Всю дорогу от табурета до барака они продолжали избивать меня. На четвереньках я вполз в барак, еле-еле дотянул до нар и повалился на них животом, свесив голову вниз. Все тело горело, как ошпаренное кипятком. Ребята в бараке тихо обсуждали случившееся.

Потом мы узнали, что наш танкист бродил по немецкому городку и выпрашивал еду. Немки его накормили, после чего он сам вернулся в лагерь… И стоило из-за этого бежать?!

В это время танкист лежал полуживой возле барака. Немцы строго запретили подходить к нему. До самой темноты слышны были глухие удары — немцы продолжали его избивать.

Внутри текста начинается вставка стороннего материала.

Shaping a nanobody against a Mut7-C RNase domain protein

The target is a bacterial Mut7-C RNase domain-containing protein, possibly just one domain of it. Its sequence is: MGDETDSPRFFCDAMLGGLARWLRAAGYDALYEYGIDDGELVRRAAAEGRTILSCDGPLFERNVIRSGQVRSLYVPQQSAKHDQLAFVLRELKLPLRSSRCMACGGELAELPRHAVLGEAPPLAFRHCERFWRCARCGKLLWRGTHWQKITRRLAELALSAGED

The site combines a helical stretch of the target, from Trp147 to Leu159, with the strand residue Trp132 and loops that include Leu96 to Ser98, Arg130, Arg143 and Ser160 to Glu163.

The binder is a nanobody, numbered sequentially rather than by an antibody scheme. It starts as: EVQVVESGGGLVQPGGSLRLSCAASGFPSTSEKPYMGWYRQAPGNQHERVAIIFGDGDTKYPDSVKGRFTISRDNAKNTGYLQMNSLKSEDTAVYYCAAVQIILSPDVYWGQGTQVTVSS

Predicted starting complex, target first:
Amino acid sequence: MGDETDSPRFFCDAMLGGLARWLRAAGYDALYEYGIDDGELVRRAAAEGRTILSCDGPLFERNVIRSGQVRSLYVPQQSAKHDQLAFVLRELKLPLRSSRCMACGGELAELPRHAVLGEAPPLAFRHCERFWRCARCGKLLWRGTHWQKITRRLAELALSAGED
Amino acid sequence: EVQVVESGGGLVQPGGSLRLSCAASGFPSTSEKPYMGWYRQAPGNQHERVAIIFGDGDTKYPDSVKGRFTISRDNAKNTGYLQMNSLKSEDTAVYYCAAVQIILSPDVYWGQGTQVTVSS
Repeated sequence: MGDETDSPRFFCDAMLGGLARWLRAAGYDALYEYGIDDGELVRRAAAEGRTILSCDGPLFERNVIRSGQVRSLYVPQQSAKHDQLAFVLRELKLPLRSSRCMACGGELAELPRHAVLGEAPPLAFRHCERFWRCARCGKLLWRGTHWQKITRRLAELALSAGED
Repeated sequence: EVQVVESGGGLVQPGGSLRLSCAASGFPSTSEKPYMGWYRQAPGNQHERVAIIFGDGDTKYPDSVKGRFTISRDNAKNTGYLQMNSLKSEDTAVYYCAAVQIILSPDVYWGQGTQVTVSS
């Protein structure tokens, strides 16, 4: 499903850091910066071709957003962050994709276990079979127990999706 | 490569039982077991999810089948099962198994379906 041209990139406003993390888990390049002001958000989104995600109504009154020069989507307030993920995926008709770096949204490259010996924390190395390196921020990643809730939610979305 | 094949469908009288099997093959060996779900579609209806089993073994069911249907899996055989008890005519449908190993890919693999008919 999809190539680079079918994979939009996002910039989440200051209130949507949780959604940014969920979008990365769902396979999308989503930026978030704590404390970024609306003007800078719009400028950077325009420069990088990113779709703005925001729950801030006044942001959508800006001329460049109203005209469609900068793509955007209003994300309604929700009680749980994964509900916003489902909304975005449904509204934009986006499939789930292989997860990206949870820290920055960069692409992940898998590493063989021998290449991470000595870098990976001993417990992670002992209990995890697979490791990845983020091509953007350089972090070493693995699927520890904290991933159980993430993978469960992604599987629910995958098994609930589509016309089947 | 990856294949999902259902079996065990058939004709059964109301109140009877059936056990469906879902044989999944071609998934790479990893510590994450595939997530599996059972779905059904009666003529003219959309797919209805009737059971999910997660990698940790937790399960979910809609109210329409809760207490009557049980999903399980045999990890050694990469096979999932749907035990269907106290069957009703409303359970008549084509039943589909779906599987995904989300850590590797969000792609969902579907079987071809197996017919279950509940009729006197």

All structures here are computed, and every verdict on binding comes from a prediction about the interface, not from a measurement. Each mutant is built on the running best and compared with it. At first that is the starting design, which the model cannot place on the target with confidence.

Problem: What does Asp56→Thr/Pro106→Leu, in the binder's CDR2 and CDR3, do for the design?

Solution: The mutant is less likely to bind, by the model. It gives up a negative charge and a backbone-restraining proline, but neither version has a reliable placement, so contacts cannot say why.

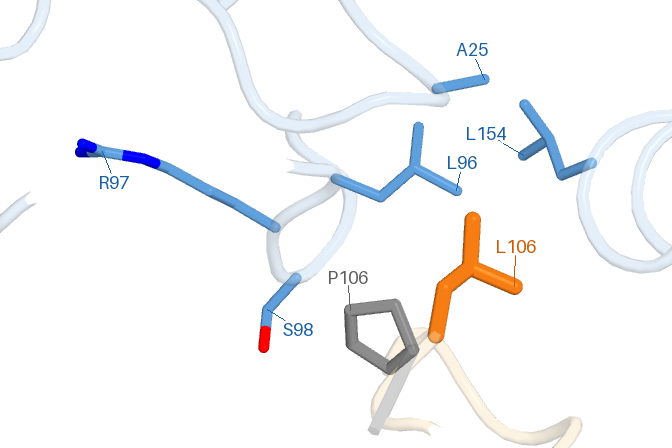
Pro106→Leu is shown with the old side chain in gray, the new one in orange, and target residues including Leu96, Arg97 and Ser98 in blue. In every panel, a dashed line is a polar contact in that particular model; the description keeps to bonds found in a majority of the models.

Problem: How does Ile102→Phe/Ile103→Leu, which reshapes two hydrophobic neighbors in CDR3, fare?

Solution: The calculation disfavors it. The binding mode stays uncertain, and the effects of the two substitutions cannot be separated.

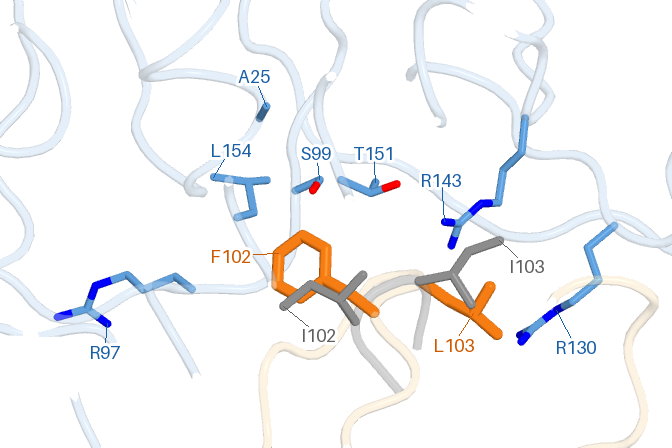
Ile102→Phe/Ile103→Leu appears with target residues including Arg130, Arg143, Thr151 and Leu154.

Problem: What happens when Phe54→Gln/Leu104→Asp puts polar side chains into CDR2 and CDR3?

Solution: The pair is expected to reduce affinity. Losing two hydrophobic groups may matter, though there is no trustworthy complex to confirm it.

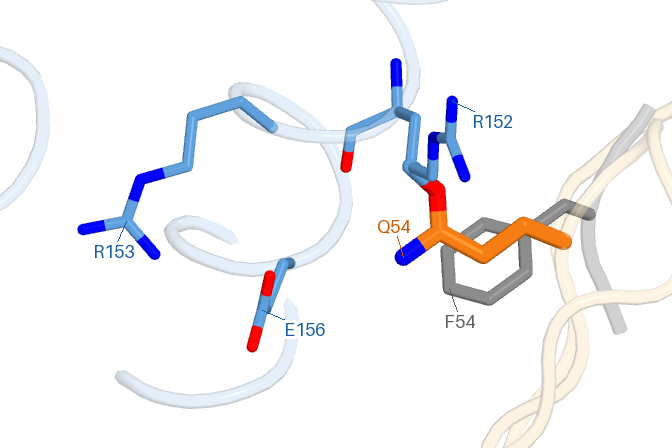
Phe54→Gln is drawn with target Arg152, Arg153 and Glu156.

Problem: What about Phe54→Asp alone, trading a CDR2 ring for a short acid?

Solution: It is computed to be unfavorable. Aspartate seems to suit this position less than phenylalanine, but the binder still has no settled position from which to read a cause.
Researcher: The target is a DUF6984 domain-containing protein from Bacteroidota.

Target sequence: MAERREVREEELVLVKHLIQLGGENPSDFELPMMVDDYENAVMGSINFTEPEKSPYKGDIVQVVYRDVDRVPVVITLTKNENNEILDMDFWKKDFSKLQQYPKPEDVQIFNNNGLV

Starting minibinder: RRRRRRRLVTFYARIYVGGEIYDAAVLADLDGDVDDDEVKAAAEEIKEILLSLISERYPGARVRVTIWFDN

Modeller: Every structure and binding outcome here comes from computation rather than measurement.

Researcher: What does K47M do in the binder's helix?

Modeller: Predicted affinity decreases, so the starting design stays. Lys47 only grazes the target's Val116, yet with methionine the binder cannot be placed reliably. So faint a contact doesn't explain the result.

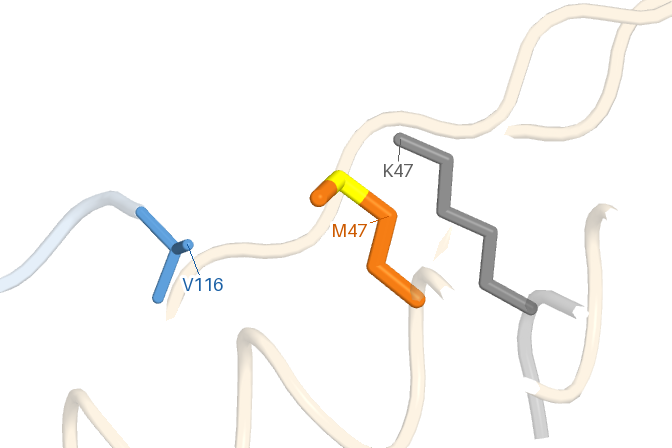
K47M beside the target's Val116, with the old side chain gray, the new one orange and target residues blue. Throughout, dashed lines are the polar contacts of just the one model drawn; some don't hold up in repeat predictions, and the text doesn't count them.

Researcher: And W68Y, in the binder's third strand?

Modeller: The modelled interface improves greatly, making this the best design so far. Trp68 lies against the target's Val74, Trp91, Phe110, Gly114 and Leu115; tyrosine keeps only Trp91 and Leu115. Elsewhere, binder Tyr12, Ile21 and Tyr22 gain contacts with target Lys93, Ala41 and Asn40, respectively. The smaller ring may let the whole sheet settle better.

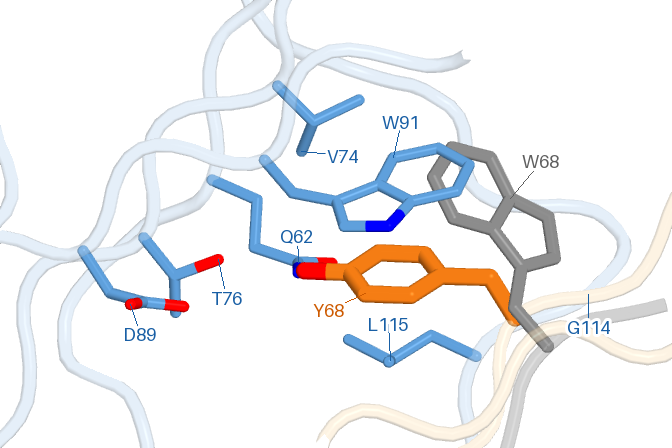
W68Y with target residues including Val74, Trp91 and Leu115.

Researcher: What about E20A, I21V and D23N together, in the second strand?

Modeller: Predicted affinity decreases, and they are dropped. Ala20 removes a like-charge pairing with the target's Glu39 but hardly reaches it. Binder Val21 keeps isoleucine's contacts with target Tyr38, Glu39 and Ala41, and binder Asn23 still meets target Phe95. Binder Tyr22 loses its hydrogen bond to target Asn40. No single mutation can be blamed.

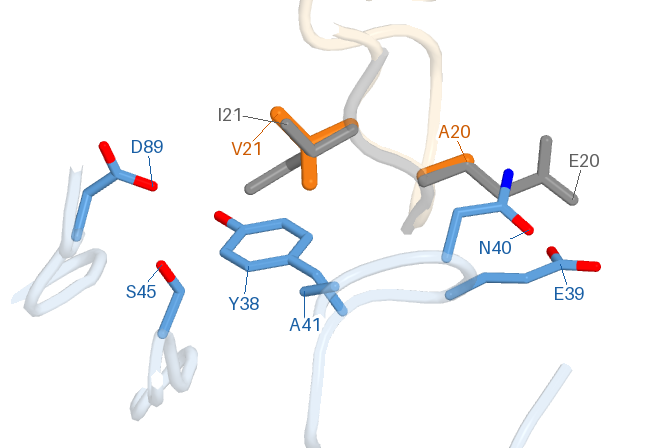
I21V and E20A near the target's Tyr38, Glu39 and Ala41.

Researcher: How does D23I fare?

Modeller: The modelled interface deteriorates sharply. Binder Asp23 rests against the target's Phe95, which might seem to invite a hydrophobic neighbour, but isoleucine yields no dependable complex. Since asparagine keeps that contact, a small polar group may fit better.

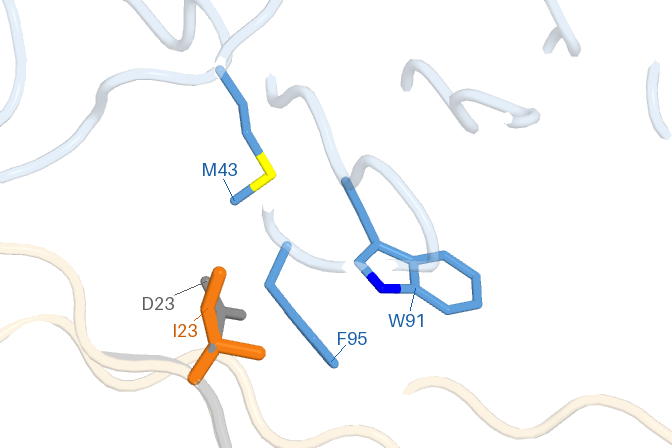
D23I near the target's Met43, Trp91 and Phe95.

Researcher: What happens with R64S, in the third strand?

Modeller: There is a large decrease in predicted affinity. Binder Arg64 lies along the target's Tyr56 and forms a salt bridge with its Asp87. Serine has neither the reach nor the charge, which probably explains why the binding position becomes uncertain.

Не увидел наш танкист рассвета… Его тело немцы бросили под сводчатую крышу бетонного бомбоубежища, как бездомную собаку… Всю ночь я не мог заснуть. Боль и ненависть комом подступали к горлу. Слез не было, но спазмы перехватывали дыхание. Утром я не мог подняться с нар. Комендант в барак не заходил. Всех, кто был еще мало-мальски здоров, погнали на работы. Я и еще двое доходяг на работу не вышли. Вдруг в нашу комнату вбежал комендант с кисточкой и банкой с водой. Через переводчика он сказал, что нужно обмыть лицо нашего танкиста… Оставшиеся двое испуганно посмотрели на коменданта. Я понял, что они боялись мертвецов. Пришлось мне дать согласие на эту работу.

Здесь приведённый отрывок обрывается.